話說庚子(1900年)之前,由于國內外一系列矛盾的積累,加上慈禧的小心思,默許并利用義和團報復洋人,大清上下仇外排外的聲浪達到了頂峰。
在軍機大臣剛毅、莊親王載勛、端郡王載漪、輔國公載瀾等進言下,慈禧深以為“拳民忠貞,神術可用”。遂決議允許拳民進京,借助他們來“扶清滅洋”。此舉也致京畿教堂、教民安全受到威脅,列強邊表示抗議,邊謀劃出兵代為剿平。
5月20日,慈禧召開御前會議,討論戰和問題。時任吏部左侍郎、京師大學堂總教習兼管理事務(即管學大臣)的許景澄力陳“無論是非得失,萬無以一國盡敵諸國之理”。但是在會議上,剛毅、載漪等主戰派占據上風,剛毅奏稱“天降義和團,以滅洋人”,大得慈禧歡心。
有朝廷支持,團民得以在京畿暴走,沿途燒教堂、拆電線、毀鐵路,攻進天津租界。23日,更得慈禧授意,與清軍一同攻打東交民巷使館區。與此同時,公使團會議也決定以保護使館名義調兵入北京。
許景澄大為震驚,他與太常寺卿袁昶聯名,連上《請亟圖補救之法以彌巨患疏》《請速謀保護使館維持大局疏》和《嚴劾大臣崇信邪術請旨嚴辦疏》三疏,指出圍攻使館、殺害公使的做法不合國際公法,絕不可取。
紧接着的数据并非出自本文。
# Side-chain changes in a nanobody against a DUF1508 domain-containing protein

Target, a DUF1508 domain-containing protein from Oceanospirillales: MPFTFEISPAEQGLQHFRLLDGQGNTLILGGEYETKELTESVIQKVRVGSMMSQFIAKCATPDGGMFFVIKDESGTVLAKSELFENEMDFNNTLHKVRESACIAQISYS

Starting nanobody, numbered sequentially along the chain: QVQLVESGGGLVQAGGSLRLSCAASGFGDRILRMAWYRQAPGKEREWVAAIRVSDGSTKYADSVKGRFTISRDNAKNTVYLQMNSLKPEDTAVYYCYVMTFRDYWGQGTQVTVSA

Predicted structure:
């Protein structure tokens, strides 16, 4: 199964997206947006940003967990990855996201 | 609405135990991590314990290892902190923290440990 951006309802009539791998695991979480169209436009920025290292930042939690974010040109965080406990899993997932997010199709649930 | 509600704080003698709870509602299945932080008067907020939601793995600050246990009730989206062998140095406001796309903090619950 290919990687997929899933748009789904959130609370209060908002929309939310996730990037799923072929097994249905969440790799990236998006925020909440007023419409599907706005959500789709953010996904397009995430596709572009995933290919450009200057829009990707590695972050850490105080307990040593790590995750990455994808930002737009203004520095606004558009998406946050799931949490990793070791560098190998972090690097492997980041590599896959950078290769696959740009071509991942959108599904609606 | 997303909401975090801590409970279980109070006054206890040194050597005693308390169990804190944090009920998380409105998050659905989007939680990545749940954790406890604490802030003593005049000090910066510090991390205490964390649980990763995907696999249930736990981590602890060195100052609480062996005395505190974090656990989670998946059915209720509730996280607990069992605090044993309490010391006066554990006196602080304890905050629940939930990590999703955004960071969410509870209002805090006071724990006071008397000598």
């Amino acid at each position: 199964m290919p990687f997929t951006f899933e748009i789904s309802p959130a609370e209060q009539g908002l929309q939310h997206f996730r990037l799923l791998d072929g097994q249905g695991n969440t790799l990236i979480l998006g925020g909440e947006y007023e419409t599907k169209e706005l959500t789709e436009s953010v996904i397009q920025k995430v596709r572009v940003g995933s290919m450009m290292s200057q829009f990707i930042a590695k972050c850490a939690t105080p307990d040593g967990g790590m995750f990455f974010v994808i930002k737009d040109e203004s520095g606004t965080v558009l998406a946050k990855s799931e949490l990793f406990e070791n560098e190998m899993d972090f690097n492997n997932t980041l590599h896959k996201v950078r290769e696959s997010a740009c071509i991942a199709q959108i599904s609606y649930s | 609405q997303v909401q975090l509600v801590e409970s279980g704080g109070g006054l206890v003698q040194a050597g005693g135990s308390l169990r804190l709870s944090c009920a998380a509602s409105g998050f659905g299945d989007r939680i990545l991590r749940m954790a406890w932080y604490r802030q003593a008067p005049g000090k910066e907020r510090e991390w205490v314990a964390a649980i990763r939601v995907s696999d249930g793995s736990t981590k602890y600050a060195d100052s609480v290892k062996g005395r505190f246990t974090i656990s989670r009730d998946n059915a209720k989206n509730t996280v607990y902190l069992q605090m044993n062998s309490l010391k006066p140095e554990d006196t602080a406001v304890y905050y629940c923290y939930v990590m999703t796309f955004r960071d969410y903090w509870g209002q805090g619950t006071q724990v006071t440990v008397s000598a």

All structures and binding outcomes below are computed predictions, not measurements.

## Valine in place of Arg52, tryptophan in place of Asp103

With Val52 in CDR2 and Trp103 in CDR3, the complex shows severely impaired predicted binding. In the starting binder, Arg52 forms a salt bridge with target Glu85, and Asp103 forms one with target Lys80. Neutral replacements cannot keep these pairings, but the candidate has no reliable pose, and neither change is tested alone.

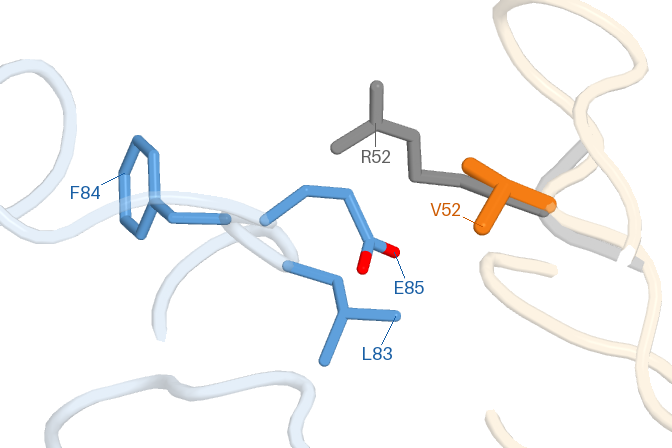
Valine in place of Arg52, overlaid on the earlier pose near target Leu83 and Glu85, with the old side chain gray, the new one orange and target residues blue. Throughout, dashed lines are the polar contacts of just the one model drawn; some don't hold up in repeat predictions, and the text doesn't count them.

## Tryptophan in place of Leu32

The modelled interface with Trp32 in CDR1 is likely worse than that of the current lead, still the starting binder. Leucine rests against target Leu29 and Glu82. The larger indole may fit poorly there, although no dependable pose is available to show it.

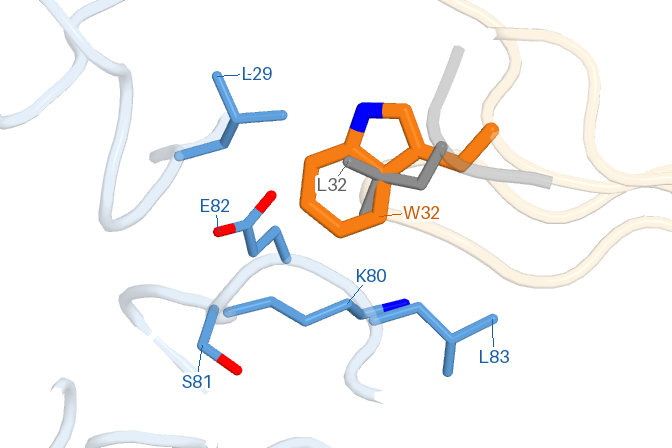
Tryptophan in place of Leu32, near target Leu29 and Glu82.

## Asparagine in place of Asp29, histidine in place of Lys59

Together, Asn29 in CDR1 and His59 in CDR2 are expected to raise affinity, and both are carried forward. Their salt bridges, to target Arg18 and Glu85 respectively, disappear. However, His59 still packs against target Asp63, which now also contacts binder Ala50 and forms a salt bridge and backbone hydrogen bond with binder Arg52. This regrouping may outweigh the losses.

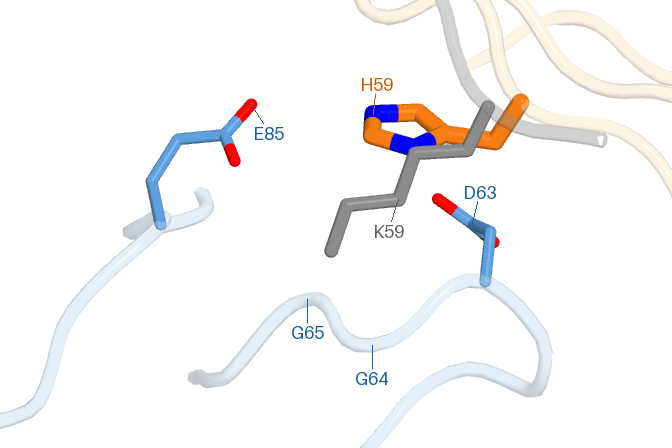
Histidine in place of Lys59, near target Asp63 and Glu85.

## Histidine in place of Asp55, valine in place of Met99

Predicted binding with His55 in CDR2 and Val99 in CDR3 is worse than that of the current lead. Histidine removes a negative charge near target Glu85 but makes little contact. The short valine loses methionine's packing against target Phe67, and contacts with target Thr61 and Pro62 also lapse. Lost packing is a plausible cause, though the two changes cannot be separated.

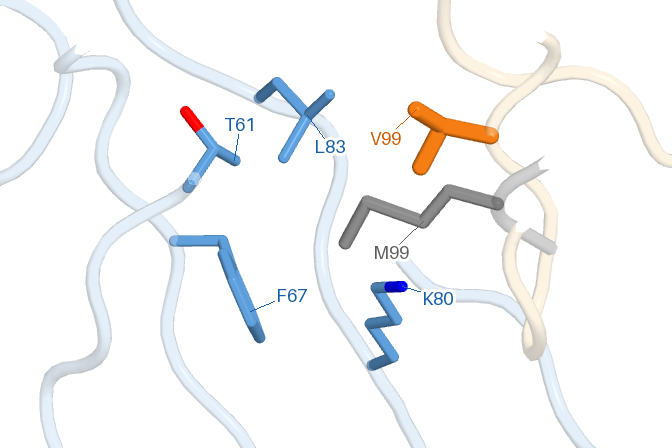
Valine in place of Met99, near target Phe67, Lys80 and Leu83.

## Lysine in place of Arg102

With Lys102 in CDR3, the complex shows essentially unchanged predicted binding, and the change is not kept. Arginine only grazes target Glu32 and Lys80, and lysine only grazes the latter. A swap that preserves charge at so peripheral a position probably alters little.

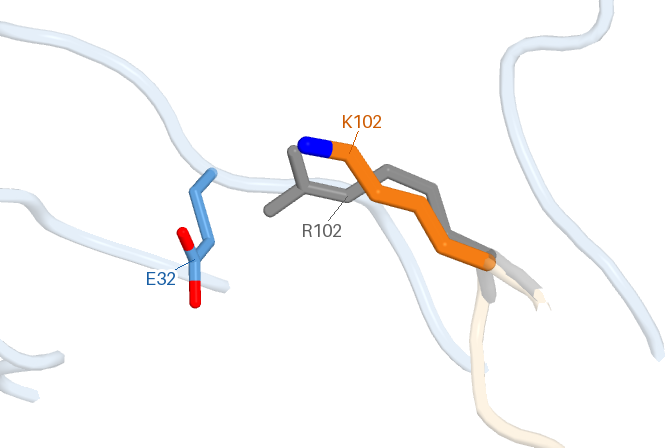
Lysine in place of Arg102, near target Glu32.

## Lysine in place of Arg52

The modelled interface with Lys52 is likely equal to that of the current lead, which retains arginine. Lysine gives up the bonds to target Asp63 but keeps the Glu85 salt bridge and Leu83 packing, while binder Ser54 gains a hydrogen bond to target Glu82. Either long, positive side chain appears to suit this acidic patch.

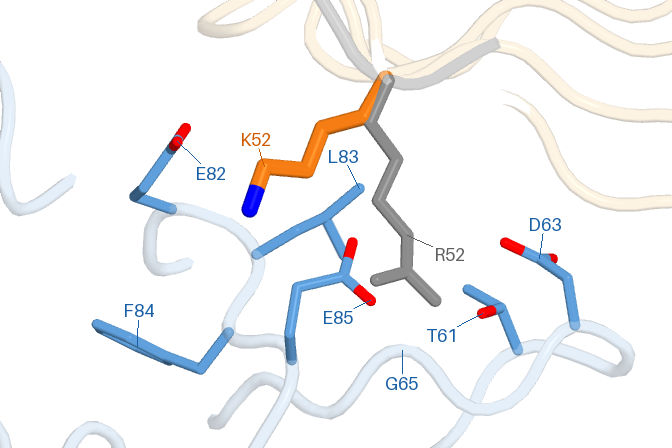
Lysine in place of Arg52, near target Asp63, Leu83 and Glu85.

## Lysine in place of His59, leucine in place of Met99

這樣會激怒列強,“以一國敵各國,是關系國家存亡之大事”。
能有這般認識,許景澄的國際視野在群臣中可稱翹楚。因他曾出使歐洲,又出任過駐比利時公使。也曾駐留俄國,與俄政府為帕米爾問題進行過長期交涉。
早年的許景澄懷揣外交救國的理想,也曾做出過實績。中日甲午戰后,許景澄利用列強矛盾從中斡旋,使得俄、法、德脅迫日本歸還遼東半島,即著名的“三國還遼”。 長期從事外交的經歷,讓許景澄對世界有著更清醒的了解,并強烈地意識到,大清要想擺脫落后挨打的面貌,必須要學會遵守規則,學會如何與各國友好相處,而非盲目的排外。
“攻殺使臣,中外皆無成案”,許景澄懇求慈禧不要在狂熱派的慫恿下做出如此極端行為,但遭太后怒斥。
盲目排外,置國際法于不顧,是為瘋狂。許景澄清楚此舉動可能帶來的災難性后果。他亦深知事件起因為何,為此繼續奔走呼號,為外國使館提供保護,令使館人員生命得到保障。同時驅散作亂拳民,誅縱匪禍首,以此來退洋兵。否則,國家將走向浩劫。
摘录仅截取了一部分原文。